Может, и не кикиморами, но не очень приглядными сделать себя им удалось – волосы убрали плоско и без завитков, платья надели из самых нелюбимых. Мария – зелёное, гасившее синеву её глаз, а Варенька – жёлтое, которое делало её медовые волосы похожими на прелую солому, а прозрачные русалочьи глаза превращало в кошачьи. Вдобавок они намазали белилами брови, ресницы и губы, а под глазами немного потёрли сажей.
– Маш, смотри, вот так ещё можно.
Варенька немного наклонила голову вперёд и сильно выдвинула подбородок, так что на шее надулись некрасивые жилы, а лицо приобрело какое-то лошадиное выражение. Мария фыркнула и затряслась от беззвучного хохота. К ним повернулось яростное лицо Нины.

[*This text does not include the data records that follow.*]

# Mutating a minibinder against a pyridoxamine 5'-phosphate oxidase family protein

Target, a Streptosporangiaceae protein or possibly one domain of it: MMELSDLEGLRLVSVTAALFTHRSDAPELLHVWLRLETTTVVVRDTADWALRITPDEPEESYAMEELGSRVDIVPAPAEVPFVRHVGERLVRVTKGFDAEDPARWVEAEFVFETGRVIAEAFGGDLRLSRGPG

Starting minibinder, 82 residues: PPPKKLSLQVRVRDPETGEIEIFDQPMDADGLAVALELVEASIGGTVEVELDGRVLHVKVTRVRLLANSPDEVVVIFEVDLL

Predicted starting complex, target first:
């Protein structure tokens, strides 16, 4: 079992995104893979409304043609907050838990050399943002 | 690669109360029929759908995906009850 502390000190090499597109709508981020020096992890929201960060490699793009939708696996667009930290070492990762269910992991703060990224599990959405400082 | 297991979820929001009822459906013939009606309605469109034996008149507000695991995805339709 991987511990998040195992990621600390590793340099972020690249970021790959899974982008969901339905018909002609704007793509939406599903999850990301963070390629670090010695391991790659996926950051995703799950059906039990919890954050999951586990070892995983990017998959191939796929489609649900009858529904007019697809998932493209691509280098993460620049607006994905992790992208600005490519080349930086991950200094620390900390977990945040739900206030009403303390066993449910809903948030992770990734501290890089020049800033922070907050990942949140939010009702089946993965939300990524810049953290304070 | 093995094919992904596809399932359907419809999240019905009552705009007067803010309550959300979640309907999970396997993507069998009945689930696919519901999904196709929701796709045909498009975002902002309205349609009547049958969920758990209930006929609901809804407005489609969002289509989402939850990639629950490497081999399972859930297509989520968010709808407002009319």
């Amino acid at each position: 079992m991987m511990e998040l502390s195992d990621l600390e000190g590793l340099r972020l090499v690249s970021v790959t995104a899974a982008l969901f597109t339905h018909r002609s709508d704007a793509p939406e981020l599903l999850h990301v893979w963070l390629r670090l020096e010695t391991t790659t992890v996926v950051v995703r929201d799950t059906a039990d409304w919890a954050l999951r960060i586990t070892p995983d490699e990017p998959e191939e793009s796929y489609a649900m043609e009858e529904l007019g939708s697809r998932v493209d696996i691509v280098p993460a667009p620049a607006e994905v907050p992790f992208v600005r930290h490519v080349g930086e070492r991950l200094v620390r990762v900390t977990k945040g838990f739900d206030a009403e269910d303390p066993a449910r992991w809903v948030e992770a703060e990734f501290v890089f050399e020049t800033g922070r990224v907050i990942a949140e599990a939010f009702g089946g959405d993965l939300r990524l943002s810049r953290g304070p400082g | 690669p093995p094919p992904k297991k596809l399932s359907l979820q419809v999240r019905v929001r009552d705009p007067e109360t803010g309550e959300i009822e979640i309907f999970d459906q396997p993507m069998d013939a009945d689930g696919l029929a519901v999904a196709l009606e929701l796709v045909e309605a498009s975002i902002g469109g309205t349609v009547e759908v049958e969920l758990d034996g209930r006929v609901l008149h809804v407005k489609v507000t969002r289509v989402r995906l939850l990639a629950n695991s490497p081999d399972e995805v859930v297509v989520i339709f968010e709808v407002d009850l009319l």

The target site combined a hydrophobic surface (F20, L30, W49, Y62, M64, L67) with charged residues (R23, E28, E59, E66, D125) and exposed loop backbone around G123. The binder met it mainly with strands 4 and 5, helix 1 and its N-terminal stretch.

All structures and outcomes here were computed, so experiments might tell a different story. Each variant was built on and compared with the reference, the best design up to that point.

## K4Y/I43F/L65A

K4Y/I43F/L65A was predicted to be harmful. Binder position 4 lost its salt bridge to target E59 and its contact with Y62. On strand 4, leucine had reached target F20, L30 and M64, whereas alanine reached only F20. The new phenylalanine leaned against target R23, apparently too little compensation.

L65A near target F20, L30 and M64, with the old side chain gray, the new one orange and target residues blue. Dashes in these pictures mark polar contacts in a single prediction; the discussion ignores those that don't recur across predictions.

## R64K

– Вы совсем обе… Нам выходить сейчас.
Она величественно выплыла к государям под громкий речитатив церемониймейстера, выкликавшего её имя и титул. Она, в отличие от подруг, кикиморой себя рядить не стала и была во всей красе. Мария с Варенькой кланялись с втянутыми от сдерживаемого смеха щеками и выпученными глазами.
Король вознаградил их усилия – скользнул равнодушным взглядом и опять уставился на сияющую, и улыбкой и туалетом, Нину. А когда все отходили в сторону, провожал её глазами и любезной гримасой.
В толпе придворных они подошли к княгине Долгорукой. Та смеялась, закрывшись до глаз веером.
– Маша, Варя, что за вид!
– А это мы нарочно, Марья Васильевна, – наперебой заговорили обе. – Все ведь говорят, что король польский до женского полу охотник, ну мы и постарались, чтоб на нас ему охоты не было. Хватит уж нам приключений.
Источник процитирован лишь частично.